- YOUR ASSIGNMENT: If a line in the data below includes the string "that", please return a copy of it.

- RECORDS FOR THIS EXERCISE:
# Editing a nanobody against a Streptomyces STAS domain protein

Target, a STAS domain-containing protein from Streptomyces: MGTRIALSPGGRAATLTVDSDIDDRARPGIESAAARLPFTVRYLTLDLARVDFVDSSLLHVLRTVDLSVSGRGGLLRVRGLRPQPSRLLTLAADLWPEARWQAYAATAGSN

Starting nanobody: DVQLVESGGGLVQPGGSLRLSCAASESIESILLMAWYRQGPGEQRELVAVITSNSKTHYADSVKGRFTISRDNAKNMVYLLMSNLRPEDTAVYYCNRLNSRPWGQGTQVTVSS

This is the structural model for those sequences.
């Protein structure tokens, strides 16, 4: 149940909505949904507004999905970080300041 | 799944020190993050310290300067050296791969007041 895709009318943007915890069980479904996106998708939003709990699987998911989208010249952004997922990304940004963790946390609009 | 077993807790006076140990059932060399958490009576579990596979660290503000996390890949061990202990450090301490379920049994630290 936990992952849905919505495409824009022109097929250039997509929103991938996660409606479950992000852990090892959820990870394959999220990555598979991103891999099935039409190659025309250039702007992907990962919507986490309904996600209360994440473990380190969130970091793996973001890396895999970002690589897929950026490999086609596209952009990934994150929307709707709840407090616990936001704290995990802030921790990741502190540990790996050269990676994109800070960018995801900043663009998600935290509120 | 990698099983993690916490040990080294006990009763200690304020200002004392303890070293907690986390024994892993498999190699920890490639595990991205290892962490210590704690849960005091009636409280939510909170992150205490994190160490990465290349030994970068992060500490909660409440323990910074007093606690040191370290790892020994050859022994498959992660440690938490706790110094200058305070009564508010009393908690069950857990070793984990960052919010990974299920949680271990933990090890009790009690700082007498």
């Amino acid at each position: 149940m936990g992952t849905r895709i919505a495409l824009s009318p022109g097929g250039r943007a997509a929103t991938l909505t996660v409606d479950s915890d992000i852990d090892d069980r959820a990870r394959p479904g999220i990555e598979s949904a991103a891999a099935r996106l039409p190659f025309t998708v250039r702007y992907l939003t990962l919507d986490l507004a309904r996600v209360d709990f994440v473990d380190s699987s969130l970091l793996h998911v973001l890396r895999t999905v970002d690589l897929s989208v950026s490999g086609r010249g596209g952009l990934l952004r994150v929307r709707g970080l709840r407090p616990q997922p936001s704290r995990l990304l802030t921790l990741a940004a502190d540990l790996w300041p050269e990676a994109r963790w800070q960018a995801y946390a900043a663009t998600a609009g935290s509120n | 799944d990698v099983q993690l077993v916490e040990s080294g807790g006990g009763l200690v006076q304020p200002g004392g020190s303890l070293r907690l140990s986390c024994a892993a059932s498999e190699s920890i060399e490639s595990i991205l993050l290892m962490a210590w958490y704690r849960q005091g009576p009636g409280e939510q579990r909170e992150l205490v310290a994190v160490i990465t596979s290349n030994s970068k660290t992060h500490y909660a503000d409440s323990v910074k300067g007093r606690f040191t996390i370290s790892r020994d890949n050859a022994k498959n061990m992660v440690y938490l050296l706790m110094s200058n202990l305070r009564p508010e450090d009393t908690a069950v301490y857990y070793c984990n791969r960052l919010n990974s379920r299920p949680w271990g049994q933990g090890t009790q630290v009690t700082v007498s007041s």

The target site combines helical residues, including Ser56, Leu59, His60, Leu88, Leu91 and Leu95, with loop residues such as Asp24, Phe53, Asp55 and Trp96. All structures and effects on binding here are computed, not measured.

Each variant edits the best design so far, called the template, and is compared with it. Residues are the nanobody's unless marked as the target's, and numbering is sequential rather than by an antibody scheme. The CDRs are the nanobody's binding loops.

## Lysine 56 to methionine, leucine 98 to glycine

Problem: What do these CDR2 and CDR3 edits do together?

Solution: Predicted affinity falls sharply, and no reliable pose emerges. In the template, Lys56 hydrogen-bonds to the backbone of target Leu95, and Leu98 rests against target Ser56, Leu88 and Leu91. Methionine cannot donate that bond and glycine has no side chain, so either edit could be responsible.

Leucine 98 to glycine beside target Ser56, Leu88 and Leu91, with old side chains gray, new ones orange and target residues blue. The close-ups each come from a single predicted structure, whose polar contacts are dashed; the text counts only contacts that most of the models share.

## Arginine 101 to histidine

- RESULT OF THE TASK:
Solution: Predicted affinity falls sharply, and no reliable pose emerges. In the template, Lys56 hydrogen-bonds to the backbone of target Leu95, and Leu98 rests against target Ser56, Leu88 and Leu91. Methionine cannot donate that bond and glycine has no side chain, so either edit could be responsible.
Leucine 98 to glycine beside target Ser56, Leu88 and Leu91, with old side chains gray, new ones orange and target residues blue. The close-ups each come from a single predicted structure, whose polar contacts are dashed; the text counts only contacts that most of the models share.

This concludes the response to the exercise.